TASK DETAILS: Every line containing "charge" should be identified and copied from the data below.

EXERCISE MATERIAL:

----------

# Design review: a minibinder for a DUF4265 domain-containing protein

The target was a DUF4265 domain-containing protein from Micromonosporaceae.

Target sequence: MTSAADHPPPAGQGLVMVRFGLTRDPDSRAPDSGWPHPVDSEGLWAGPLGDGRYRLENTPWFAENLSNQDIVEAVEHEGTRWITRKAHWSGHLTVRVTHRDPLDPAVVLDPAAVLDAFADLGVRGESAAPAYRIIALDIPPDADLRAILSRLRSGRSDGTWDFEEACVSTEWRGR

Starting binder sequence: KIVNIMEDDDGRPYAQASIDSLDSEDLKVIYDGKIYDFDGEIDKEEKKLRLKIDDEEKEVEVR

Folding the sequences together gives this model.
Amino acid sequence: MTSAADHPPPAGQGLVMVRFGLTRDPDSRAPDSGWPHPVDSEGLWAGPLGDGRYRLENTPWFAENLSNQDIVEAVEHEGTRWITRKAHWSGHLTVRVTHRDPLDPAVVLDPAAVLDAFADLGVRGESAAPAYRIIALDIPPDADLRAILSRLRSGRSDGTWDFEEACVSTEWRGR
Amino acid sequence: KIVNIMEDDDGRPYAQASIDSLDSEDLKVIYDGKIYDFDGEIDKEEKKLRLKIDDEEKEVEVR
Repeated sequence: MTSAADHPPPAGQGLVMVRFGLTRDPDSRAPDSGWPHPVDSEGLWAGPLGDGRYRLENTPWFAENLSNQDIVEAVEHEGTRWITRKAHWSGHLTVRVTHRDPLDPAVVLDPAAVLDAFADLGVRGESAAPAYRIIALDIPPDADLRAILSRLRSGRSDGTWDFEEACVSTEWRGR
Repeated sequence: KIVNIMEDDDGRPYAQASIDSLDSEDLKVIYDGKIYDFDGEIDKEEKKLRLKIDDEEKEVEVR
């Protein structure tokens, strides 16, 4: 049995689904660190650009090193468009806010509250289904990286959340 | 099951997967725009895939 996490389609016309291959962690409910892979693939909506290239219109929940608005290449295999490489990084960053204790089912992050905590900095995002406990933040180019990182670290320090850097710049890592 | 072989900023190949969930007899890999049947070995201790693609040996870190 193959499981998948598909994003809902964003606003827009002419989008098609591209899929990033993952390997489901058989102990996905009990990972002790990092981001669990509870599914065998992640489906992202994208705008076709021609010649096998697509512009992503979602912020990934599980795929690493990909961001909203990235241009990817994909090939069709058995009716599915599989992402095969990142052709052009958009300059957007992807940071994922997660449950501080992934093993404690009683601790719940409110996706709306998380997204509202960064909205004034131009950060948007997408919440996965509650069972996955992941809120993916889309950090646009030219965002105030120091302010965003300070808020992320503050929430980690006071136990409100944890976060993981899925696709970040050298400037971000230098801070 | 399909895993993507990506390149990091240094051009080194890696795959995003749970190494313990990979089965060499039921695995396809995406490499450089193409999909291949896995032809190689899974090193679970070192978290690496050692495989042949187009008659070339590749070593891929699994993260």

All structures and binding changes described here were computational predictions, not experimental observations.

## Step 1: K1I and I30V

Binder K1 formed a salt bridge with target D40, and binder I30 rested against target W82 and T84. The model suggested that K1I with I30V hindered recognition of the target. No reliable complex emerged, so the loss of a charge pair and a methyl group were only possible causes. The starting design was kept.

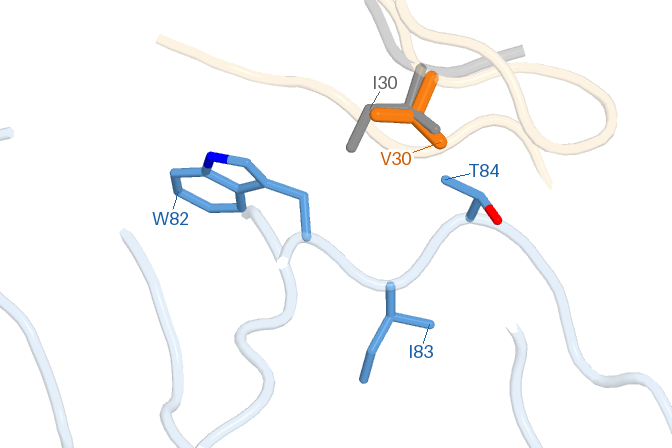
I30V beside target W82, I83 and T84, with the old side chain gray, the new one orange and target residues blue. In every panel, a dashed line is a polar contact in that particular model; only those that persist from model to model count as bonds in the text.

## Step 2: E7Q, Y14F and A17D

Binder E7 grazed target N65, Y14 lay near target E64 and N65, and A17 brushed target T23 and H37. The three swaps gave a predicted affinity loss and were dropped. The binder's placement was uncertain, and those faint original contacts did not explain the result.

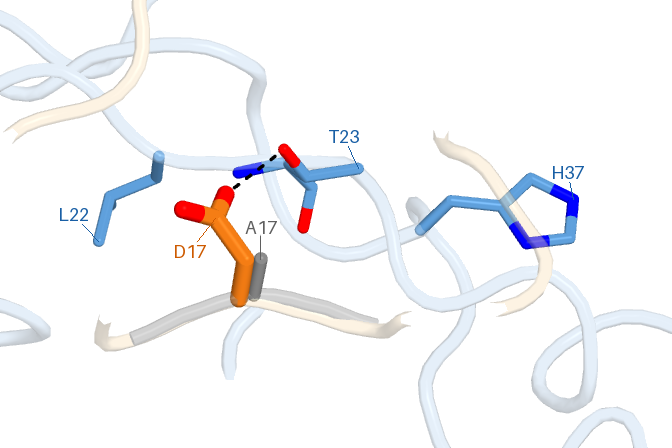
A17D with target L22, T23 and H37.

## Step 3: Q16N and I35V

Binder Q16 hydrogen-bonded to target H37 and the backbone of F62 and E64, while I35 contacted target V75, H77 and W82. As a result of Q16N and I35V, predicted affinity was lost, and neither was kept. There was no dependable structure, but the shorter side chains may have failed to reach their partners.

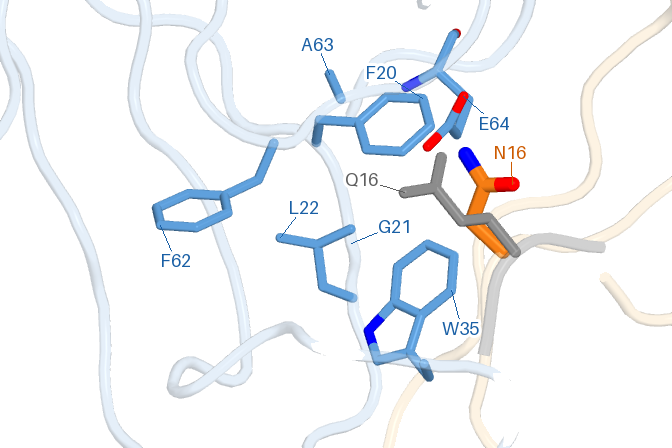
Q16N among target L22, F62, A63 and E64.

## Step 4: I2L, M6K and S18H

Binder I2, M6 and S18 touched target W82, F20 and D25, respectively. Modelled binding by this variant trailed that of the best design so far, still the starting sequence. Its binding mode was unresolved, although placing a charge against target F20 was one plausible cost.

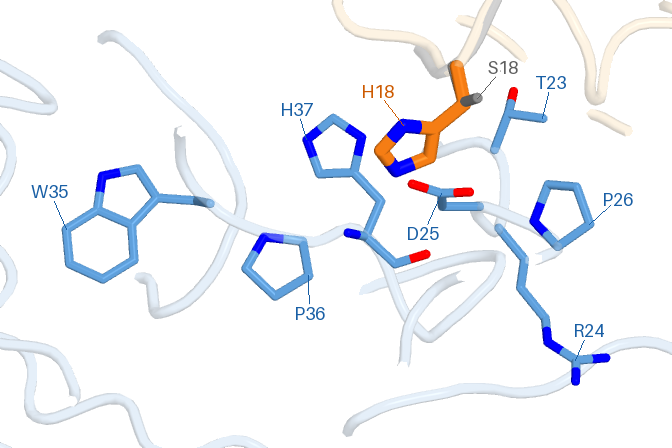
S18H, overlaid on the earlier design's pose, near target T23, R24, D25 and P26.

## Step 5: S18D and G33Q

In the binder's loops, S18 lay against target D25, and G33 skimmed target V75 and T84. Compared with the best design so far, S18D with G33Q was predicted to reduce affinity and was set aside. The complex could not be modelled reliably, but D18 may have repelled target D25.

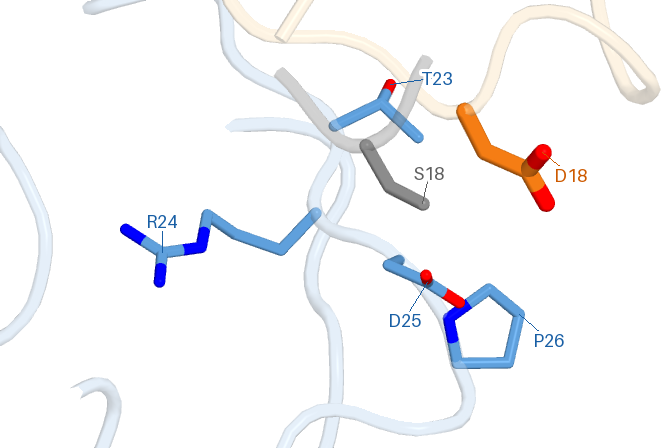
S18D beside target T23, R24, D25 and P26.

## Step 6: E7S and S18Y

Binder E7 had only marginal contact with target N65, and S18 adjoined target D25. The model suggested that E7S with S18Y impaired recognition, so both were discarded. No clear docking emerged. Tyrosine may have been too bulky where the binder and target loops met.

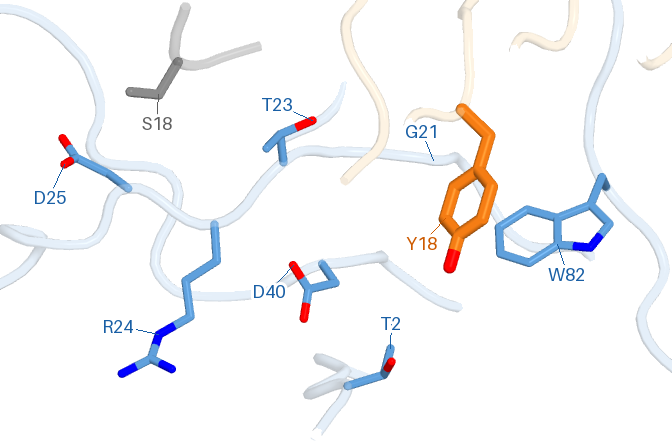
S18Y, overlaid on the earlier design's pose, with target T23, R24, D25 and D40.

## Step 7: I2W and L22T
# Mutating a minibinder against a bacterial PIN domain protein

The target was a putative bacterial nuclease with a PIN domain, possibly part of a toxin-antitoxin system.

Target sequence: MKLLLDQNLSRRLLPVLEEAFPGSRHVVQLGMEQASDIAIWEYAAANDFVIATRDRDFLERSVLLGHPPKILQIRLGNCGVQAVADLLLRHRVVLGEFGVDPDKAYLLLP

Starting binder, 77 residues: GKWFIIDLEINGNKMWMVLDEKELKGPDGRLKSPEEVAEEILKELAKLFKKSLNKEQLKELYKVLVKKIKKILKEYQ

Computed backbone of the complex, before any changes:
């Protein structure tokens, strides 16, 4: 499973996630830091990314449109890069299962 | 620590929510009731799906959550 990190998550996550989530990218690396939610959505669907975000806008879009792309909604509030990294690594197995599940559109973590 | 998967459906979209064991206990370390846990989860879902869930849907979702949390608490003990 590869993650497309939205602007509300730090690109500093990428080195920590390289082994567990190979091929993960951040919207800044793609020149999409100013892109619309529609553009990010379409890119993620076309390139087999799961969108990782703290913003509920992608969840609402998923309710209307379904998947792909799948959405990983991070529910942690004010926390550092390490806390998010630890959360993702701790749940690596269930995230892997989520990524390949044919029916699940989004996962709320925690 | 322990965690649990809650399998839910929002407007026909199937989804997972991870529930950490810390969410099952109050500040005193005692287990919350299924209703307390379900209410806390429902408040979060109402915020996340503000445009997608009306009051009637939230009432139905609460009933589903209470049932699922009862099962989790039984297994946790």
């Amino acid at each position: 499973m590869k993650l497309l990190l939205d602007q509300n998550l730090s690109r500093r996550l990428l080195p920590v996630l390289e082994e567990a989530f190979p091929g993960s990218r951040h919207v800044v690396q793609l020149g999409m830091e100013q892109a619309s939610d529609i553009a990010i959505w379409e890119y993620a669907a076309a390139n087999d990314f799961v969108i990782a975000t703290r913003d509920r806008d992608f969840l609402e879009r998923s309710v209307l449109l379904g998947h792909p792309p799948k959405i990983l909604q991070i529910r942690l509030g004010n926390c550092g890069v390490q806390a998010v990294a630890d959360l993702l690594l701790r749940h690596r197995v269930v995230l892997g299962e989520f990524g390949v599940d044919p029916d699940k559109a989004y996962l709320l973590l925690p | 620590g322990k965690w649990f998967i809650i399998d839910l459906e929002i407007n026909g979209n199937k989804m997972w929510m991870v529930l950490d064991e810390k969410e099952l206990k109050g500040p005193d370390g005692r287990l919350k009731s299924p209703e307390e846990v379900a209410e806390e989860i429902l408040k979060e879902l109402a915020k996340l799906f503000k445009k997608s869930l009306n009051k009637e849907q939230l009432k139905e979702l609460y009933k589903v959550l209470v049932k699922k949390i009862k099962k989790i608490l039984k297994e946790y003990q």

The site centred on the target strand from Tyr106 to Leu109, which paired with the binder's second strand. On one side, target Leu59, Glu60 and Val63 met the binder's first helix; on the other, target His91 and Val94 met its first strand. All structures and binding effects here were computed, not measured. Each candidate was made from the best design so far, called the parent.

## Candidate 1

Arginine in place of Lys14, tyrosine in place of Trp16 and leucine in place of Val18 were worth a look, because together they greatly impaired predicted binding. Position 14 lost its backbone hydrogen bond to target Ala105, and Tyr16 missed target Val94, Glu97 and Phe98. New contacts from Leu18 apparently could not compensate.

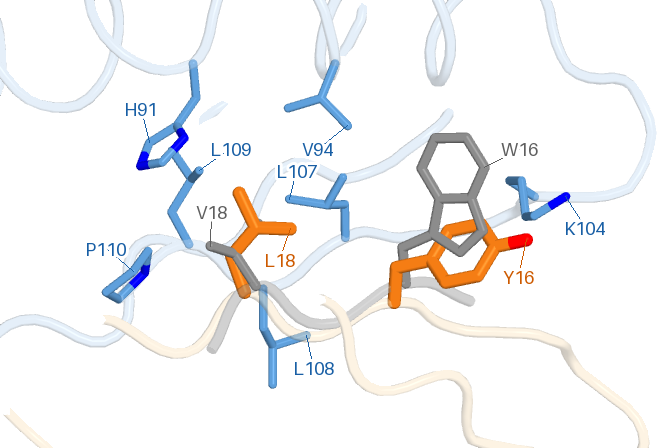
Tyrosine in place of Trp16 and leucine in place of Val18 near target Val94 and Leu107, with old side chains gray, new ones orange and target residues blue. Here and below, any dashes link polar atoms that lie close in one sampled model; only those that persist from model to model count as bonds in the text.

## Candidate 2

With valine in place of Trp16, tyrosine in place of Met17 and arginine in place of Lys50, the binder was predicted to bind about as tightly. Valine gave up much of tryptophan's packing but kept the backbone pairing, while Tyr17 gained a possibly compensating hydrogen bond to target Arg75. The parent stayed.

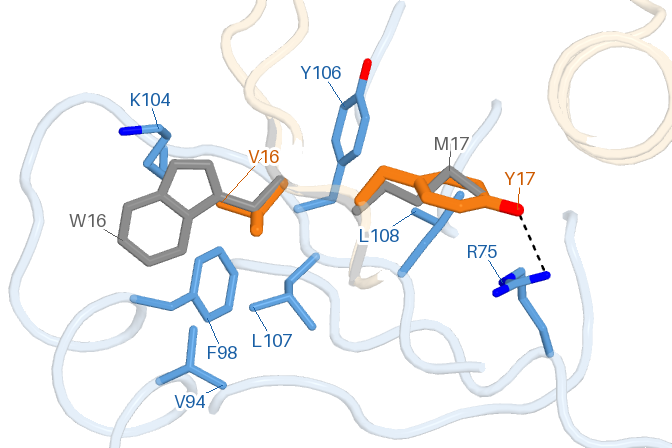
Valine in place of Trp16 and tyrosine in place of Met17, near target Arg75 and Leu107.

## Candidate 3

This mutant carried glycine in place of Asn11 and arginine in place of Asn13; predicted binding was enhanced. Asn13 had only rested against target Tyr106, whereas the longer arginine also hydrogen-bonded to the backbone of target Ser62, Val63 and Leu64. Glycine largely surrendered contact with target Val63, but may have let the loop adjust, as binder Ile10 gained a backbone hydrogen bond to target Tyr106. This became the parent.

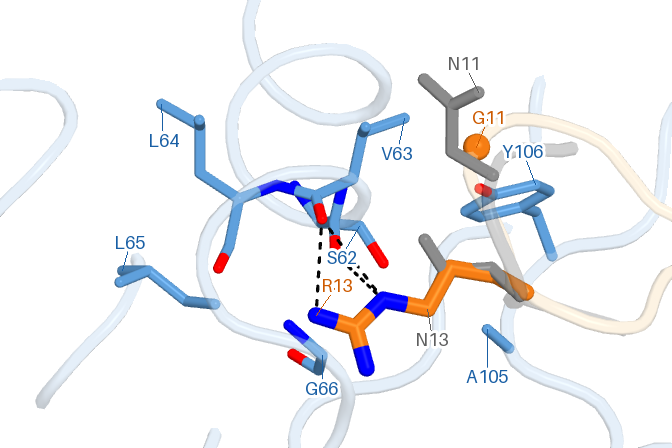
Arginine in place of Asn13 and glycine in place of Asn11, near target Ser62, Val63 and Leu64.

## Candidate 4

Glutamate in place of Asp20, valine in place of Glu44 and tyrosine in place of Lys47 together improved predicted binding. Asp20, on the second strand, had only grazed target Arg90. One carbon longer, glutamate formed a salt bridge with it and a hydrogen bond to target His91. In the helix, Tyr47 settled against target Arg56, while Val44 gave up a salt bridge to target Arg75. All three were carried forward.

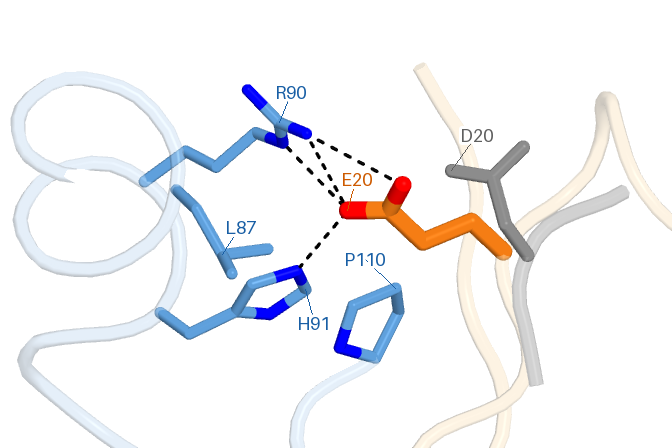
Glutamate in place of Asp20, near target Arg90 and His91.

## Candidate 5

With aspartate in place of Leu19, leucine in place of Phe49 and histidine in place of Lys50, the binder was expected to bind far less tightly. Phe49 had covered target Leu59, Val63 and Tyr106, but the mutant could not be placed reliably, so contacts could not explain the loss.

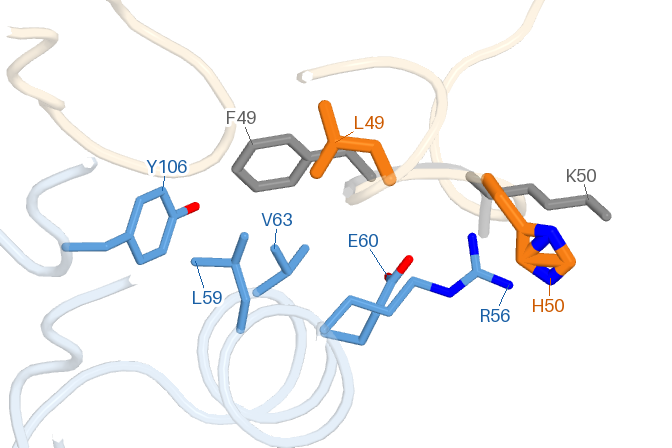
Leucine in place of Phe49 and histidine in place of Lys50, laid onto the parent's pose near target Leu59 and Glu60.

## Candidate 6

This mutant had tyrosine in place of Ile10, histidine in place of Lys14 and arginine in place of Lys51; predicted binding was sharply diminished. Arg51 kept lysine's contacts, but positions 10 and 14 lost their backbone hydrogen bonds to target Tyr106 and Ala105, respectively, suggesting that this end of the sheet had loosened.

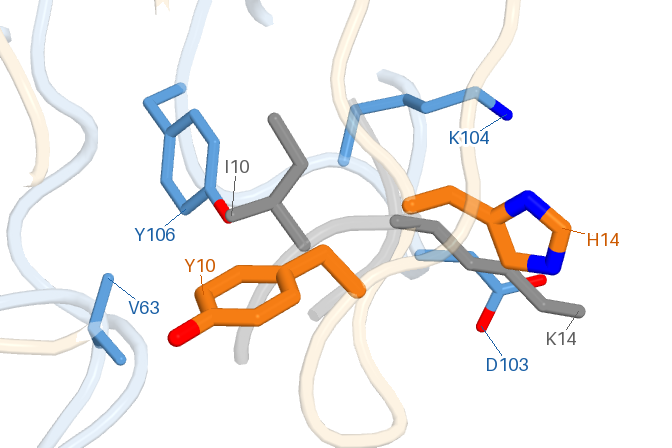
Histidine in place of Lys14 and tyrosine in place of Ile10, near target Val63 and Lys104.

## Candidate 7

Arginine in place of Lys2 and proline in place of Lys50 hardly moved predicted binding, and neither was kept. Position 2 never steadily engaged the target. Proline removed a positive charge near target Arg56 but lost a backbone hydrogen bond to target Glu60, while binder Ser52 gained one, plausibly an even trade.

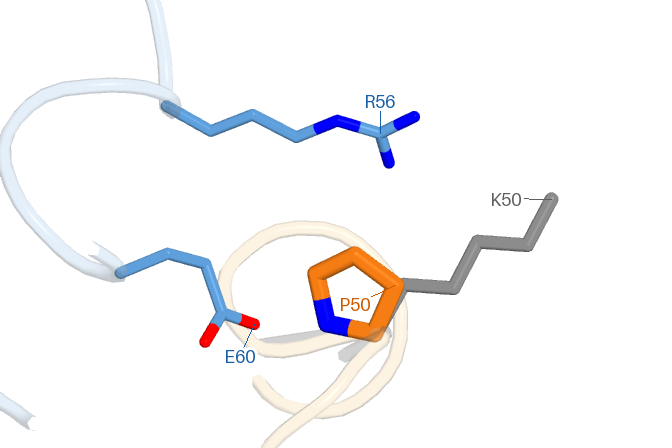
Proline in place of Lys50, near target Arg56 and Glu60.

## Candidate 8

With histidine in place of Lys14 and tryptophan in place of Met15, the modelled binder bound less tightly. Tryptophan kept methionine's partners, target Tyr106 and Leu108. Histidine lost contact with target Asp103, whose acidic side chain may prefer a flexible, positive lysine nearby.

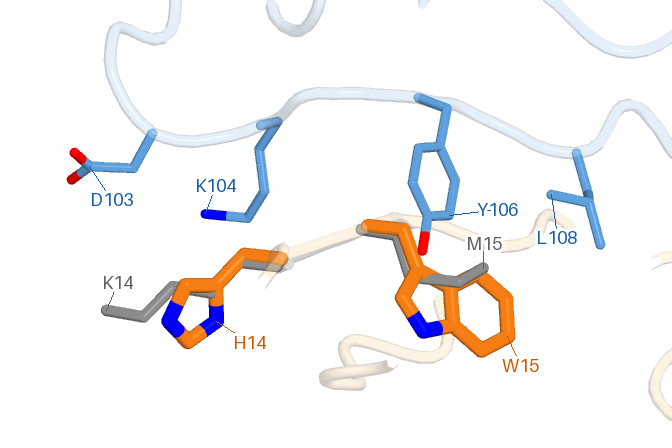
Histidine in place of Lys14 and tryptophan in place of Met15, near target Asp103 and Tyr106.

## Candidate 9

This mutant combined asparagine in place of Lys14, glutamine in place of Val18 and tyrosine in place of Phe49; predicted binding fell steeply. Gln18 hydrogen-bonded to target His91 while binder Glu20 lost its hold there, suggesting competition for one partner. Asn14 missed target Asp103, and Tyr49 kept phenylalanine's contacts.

----------

SOLUTION BELOW:
Binder K1 formed a salt bridge with target D40, and binder I30 rested against target W82 and T84. The model suggested that K1I with I30V hindered recognition of the target. No reliable complex emerged, so the loss of a charge pair and a methyl group were only possible causes. The starting design was kept.
Binder I2, M6 and S18 touched target W82, F20 and D25, respectively. Modelled binding by this variant trailed that of the best design so far, still the starting sequence. Its binding mode was unresolved, although placing a charge against target F20 was one plausible cost.
Arginine in place of Lys2 and proline in place of Lys50 hardly moved predicted binding, and neither was kept. Position 2 never steadily engaged the target. Proline removed a positive charge near target Arg56 but lost a backbone hydrogen bond to target Glu60, while binder Ser52 gained one, plausibly an even trade.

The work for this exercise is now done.